→ **TASK**
Skipping the images, transcribe each record below as it is.
*** Opening of RECORDS FOR THIS EXERCISE ***
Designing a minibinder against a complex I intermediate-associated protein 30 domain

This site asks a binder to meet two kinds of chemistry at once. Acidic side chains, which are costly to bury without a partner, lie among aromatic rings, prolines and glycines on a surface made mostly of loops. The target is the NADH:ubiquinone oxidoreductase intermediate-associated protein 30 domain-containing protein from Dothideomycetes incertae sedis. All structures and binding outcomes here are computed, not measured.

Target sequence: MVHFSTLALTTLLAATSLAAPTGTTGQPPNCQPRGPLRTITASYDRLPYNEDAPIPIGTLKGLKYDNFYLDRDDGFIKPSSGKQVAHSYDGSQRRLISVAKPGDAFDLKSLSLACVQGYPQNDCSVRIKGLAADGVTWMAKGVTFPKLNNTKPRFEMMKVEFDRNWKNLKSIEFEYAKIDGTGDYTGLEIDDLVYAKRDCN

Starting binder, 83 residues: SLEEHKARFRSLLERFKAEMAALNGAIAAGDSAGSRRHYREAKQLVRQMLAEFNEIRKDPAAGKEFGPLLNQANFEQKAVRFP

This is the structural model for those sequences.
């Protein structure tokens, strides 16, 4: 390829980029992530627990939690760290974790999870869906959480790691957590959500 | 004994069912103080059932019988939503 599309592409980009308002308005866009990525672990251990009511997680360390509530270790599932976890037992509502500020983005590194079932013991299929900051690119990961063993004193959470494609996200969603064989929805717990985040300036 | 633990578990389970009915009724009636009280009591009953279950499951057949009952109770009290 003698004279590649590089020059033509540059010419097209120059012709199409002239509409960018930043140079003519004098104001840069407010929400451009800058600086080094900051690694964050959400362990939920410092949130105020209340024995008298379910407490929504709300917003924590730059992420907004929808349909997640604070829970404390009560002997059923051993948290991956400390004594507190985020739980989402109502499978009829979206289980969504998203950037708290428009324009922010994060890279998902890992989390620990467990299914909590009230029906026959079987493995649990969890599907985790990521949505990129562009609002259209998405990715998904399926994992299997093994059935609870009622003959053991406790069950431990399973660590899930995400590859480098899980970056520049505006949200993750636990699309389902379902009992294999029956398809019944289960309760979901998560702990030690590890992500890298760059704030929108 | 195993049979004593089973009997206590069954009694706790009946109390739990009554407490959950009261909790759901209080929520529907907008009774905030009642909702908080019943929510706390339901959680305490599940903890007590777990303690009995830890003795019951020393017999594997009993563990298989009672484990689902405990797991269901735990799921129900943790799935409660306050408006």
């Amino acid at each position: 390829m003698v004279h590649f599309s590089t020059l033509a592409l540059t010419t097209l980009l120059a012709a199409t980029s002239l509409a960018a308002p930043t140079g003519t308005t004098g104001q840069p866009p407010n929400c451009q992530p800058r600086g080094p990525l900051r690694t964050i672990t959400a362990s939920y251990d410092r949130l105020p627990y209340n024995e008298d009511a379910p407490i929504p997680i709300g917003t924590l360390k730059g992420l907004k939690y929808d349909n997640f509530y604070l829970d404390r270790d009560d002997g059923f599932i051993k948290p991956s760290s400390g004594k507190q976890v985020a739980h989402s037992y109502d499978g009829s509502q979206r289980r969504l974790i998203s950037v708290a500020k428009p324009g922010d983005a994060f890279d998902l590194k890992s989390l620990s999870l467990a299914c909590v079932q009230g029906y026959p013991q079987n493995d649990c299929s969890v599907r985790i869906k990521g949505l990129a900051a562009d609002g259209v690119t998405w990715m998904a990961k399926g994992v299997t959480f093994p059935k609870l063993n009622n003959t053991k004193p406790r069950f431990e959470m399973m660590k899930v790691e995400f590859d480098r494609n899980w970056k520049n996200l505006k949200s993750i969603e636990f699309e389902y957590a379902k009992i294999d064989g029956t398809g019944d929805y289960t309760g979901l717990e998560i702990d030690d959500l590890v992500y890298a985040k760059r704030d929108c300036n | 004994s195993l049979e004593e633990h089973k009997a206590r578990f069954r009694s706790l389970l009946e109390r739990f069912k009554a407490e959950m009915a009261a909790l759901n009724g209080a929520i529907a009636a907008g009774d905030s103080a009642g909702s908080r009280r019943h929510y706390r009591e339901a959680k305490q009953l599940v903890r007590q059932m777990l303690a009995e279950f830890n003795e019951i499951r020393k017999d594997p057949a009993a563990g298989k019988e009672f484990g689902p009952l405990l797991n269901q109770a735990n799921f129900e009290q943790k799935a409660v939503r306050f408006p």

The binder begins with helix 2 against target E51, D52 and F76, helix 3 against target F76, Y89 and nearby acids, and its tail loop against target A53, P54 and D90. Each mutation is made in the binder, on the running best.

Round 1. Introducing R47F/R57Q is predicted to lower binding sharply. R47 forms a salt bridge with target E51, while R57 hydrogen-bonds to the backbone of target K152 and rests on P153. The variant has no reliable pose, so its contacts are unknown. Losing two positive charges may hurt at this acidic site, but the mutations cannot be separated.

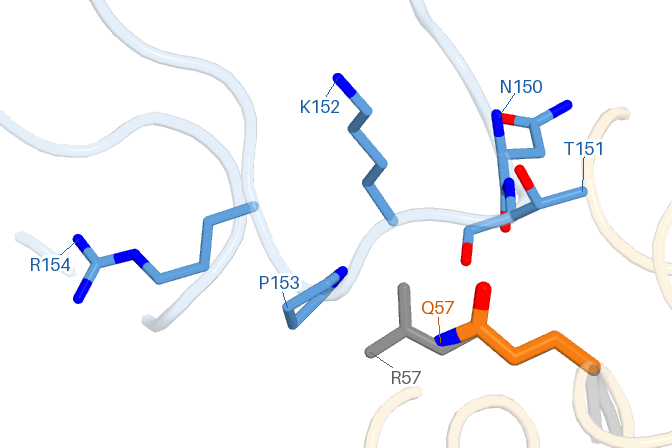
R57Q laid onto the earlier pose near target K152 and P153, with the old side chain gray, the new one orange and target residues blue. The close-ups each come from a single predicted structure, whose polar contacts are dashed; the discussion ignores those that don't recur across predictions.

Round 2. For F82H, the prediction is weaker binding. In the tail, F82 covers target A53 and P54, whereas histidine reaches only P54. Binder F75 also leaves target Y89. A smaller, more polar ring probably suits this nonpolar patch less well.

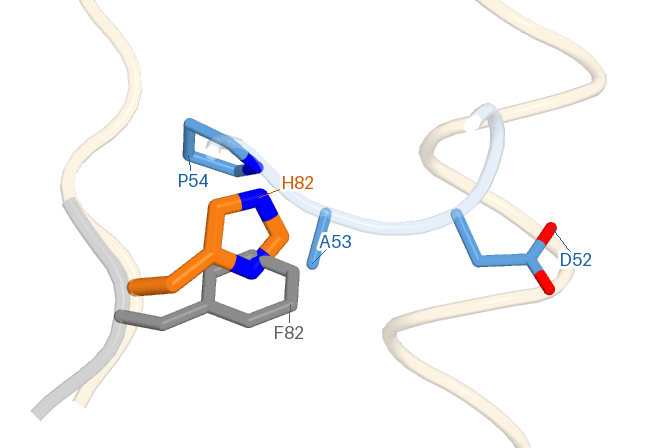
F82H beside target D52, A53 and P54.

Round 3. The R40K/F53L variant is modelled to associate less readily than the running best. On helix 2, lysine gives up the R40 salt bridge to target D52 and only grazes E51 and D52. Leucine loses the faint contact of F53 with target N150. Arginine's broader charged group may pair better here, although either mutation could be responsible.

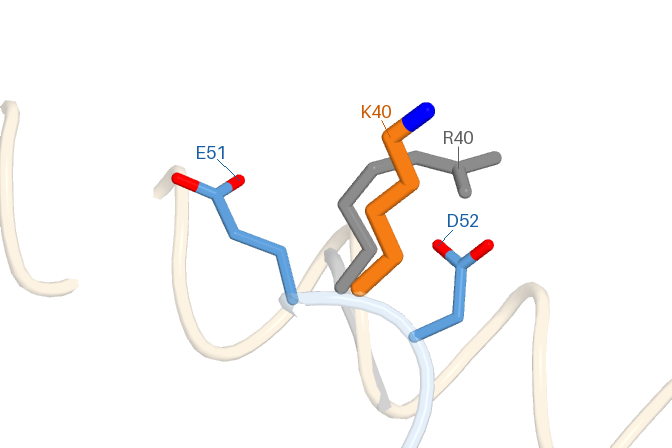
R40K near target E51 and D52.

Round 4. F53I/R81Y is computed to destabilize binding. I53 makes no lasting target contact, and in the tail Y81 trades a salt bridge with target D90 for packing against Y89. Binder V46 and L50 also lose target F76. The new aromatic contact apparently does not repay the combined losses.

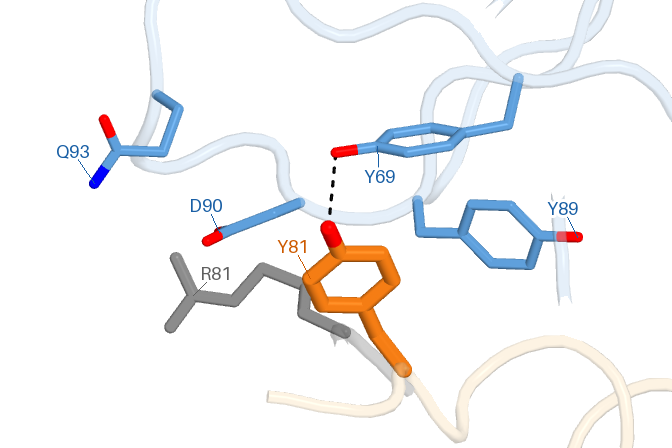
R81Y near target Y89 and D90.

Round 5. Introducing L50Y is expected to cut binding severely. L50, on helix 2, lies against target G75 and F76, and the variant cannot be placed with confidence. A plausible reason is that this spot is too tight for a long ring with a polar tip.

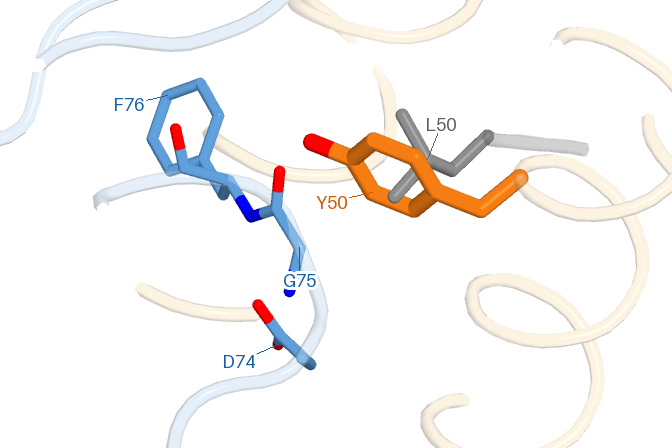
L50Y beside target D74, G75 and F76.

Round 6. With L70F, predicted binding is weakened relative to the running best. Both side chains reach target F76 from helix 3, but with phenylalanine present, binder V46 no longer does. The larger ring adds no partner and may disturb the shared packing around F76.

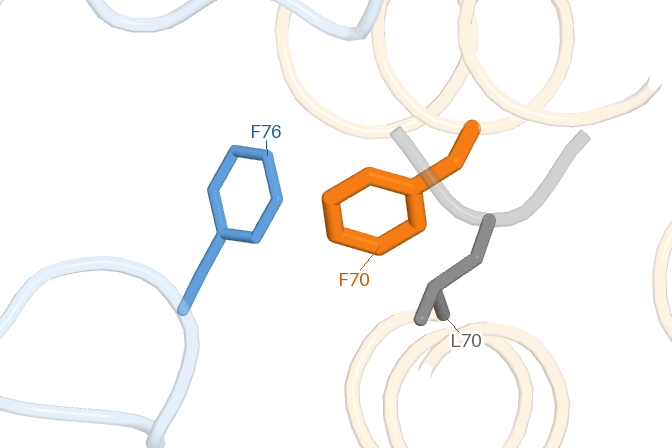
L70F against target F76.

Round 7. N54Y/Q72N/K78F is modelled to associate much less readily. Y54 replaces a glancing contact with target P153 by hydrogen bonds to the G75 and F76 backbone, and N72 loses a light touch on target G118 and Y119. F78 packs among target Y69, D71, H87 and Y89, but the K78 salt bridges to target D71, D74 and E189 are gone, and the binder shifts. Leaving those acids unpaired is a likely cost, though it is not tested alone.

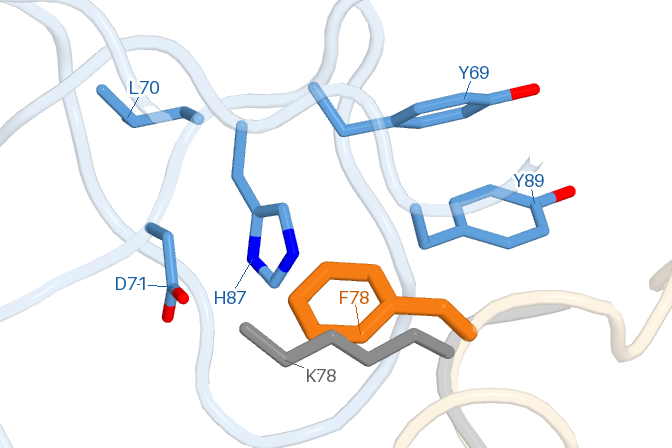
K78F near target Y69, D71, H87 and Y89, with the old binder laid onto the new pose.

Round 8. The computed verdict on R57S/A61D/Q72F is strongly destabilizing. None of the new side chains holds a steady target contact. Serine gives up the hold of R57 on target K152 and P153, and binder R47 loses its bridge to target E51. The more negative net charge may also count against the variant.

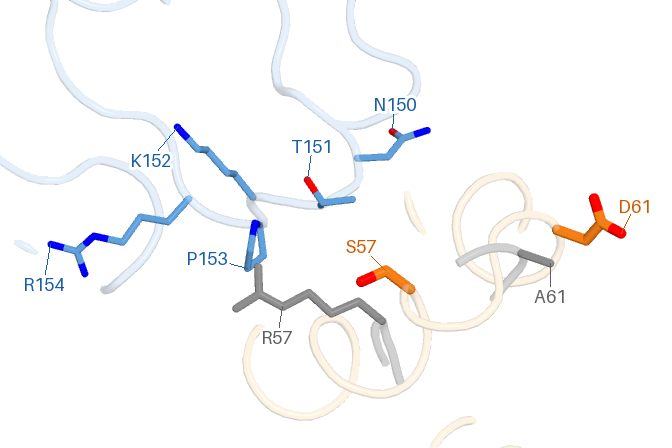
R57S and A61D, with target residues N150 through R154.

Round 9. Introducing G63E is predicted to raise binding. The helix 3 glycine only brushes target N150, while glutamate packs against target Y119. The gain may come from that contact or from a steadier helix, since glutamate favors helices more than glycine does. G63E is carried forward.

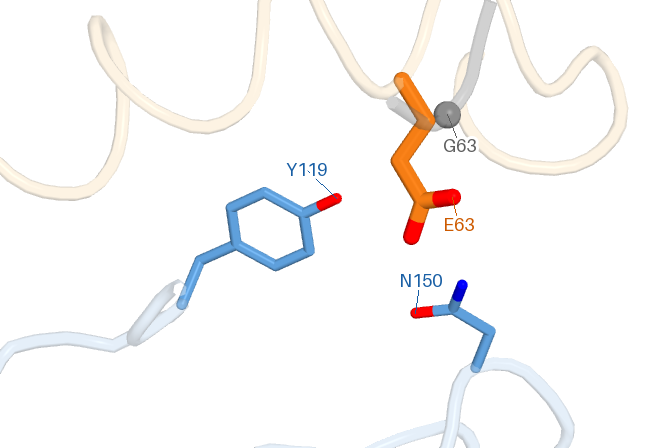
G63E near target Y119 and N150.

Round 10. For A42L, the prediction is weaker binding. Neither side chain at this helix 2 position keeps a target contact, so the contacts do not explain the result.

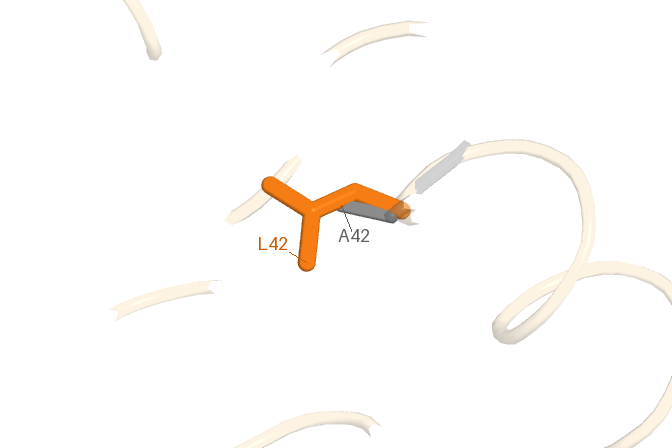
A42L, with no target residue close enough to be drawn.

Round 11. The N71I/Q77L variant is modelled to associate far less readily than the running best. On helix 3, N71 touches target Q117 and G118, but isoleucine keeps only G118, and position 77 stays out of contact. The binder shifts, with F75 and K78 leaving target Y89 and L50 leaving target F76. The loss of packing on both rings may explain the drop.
*** Close of RECORDS FOR THIS EXERCISE ***
→ **RESULT OF THIS EXERCISE**
Designing a minibinder against a complex I intermediate-associated protein 30 domain

This site asks a binder to meet two kinds of chemistry at once. Acidic side chains, which are costly to bury without a partner, lie among aromatic rings, prolines and glycines on a surface made mostly of loops. The target is the NADH:ubiquinone oxidoreductase intermediate-associated protein 30 domain-containing protein from Dothideomycetes incertae sedis. All structures and binding outcomes here are computed, not measured.

Target sequence: MVHFSTLALTTLLAATSLAAPTGTTGQPPNCQPRGPLRTITASYDRLPYNEDAPIPIGTLKGLKYDNFYLDRDDGFIKPSSGKQVAHSYDGSQRRLISVAKPGDAFDLKSLSLACVQGYPQNDCSVRIKGLAADGVTWMAKGVTFPKLNNTKPRFEMMKVEFDRNWKNLKSIEFEYAKIDGTGDYTGLEIDDLVYAKRDCN

Starting binder, 83 residues: SLEEHKARFRSLLERFKAEMAALNGAIAAGDSAGSRRHYREAKQLVRQMLAEFNEIRKDPAAGKEFGPLLNQANFEQKAVRFP

This is the structural model for those sequences.
């Protein structure tokens, strides 16, 4: 390829980029992530627990939690760290974790999870869906959480790691957590959500 | 004994069912103080059932019988939503 599309592409980009308002308005866009990525672990251990009511997680360390509530270790599932976890037992509502500020983005590194079932013991299929900051690119990961063993004193959470494609996200969603064989929805717990985040300036 | 633990578990389970009915009724009636009280009591009953279950499951057949009952109770009290 003698004279590649590089020059033509540059010419097209120059012709199409002239509409960018930043140079003519004098104001840069407010929400451009800058600086080094900051690694964050959400362990939920410092949130105020209340024995008298379910407490929504709300917003924590730059992420907004929808349909997640604070829970404390009560002997059923051993948290991956400390004594507190985020739980989402109502499978009829979206289980969504998203950037708290428009324009922010994060890279998902890992989390620990467990299914909590009230029906026959079987493995649990969890599907985790990521949505990129562009609002259209998405990715998904399926994992299997093994059935609870009622003959053991406790069950431990399973660590899930995400590859480098899980970056520049505006949200993750636990699309389902379902009992294999029956398809019944289960309760979901998560702990030690590890992500890298760059704030929108 | 195993049979004593089973009997206590069954009694706790009946109390739990009554407490959950009261909790759901209080929520529907907008009774905030009642909702908080019943929510706390339901959680305490599940903890007590777990303690009995830890003795019951020393017999594997009993563990298989009672484990689902405990797991269901735990799921129900943790799935409660306050408006």
């Amino acid at each position: 390829m003698v004279h590649f599309s590089t020059l033509a592409l540059t010419t097209l980009l120059a012709a199409t980029s002239l509409a960018a308002p930043t140079g003519t308005t004098g104001q840069p866009p407010n929400c451009q992530p800058r600086g080094p990525l900051r690694t964050i672990t959400a362990s939920y251990d410092r949130l105020p627990y209340n024995e008298d009511a379910p407490i929504p997680i709300g917003t924590l360390k730059g992420l907004k939690y929808d349909n997640f509530y604070l829970d404390r270790d009560d002997g059923f599932i051993k948290p991956s760290s400390g004594k507190q976890v985020a739980h989402s037992y109502d499978g009829s509502q979206r289980r969504l974790i998203s950037v708290a500020k428009p324009g922010d983005a994060f890279d998902l590194k890992s989390l620990s999870l467990a299914c909590v079932q009230g029906y026959p013991q079987n493995d649990c299929s969890v599907r985790i869906k990521g949505l990129a900051a562009d609002g259209v690119t998405w990715m998904a990961k399926g994992v299997t959480f093994p059935k609870l063993n009622n003959t053991k004193p406790r069950f431990e959470m399973m660590k899930v790691e995400f590859d480098r494609n899980w970056k520049n996200l505006k949200s993750i969603e636990f699309e389902y957590a379902k009992i294999d064989g029956t398809g019944d929805y289960t309760g979901l717990e998560i702990d030690d959500l590890v992500y890298a985040k760059r704030d929108c300036n | 004994s195993l049979e004593e633990h089973k009997a206590r578990f069954r009694s706790l389970l009946e109390r739990f069912k009554a407490e959950m009915a009261a909790l759901n009724g209080a929520i529907a009636a907008g009774d905030s103080a009642g909702s908080r009280r019943h929510y706390r009591e339901a959680k305490q009953l599940v903890r007590q059932m777990l303690a009995e279950f830890n003795e019951i499951r020393k017999d594997p057949a009993a563990g298989k019988e009672f484990g689902p009952l405990l797991n269901q109770a735990n799921f129900e009290q943790k799935a409660v939503r306050f408006p």

The binder begins with helix 2 against target E51, D52 and F76, helix 3 against target F76, Y89 and nearby acids, and its tail loop against target A53, P54 and D90. Each mutation is made in the binder, on the running best.

Round 1. Introducing R47F/R57Q is predicted to lower binding sharply. R47 forms a salt bridge with target E51, while R57 hydrogen-bonds to the backbone of target K152 and rests on P153. The variant has no reliable pose, so its contacts are unknown. Losing two positive charges may hurt at this acidic site, but the mutations cannot be separated.

R57Q laid onto the earlier pose near target K152 and P153, with the old side chain gray, the new one orange and target residues blue. The close-ups each come from a single predicted structure, whose polar contacts are dashed; the discussion ignores those that don't recur across predictions.

Round 2. For F82H, the prediction is weaker binding. In the tail, F82 covers target A53 and P54, whereas histidine reaches only P54. Binder F75 also leaves target Y89. A smaller, more polar ring probably suits this nonpolar patch less well.

F82H beside target D52, A53 and P54.

Round 3. The R40K/F53L variant is modelled to associate less readily than the running best. On helix 2, lysine gives up the R40 salt bridge to target D52 and only grazes E51 and D52. Leucine loses the faint contact of F53 with target N150. Arginine's broader charged group may pair better here, although either mutation could be responsible.

R40K near target E51 and D52.

Round 4. F53I/R81Y is computed to destabilize binding. I53 makes no lasting target contact, and in the tail Y81 trades a salt bridge with target D90 for packing against Y89. Binder V46 and L50 also lose target F76. The new aromatic contact apparently does not repay the combined losses.

R81Y near target Y89 and D90.

Round 5. Introducing L50Y is expected to cut binding severely. L50, on helix 2, lies against target G75 and F76, and the variant cannot be placed with confidence. A plausible reason is that this spot is too tight for a long ring with a polar tip.

L50Y beside target D74, G75 and F76.

Round 6. With L70F, predicted binding is weakened relative to the running best. Both side chains reach target F76 from helix 3, but with phenylalanine present, binder V46 no longer does. The larger ring adds no partner and may disturb the shared packing around F76.

L70F against target F76.

Round 7. N54Y/Q72N/K78F is modelled to associate much less readily. Y54 replaces a glancing contact with target P153 by hydrogen bonds to the G75 and F76 backbone, and N72 loses a light touch on target G118 and Y119. F78 packs among target Y69, D71, H87 and Y89, but the K78 salt bridges to target D71, D74 and E189 are gone, and the binder shifts. Leaving those acids unpaired is a likely cost, though it is not tested alone.

K78F near target Y69, D71, H87 and Y89, with the old binder laid onto the new pose.

Round 8. The computed verdict on R57S/A61D/Q72F is strongly destabilizing. None of the new side chains holds a steady target contact. Serine gives up the hold of R57 on target K152 and P153, and binder R47 loses its bridge to target E51. The more negative net charge may also count against the variant.

R57S and A61D, with target residues N150 through R154.

Round 9. Introducing G63E is predicted to raise binding. The helix 3 glycine only brushes target N150, while glutamate packs against target Y119. The gain may come from that contact or from a steadier helix, since glutamate favors helices more than glycine does. G63E is carried forward.

G63E near target Y119 and N150.

Round 10. For A42L, the prediction is weaker binding. Neither side chain at this helix 2 position keeps a target contact, so the contacts do not explain the result.

A42L, with no target residue close enough to be drawn.

Round 11. The N71I/Q77L variant is modelled to associate far less readily than the running best. On helix 3, N71 touches target Q117 and G118, but isoleucine keeps only G118, and position 77 stays out of contact. The binder shifts, with F75 and K78 leaving target Y89 and L50 leaving target F76. The loss of packing on both rings may explain the drop.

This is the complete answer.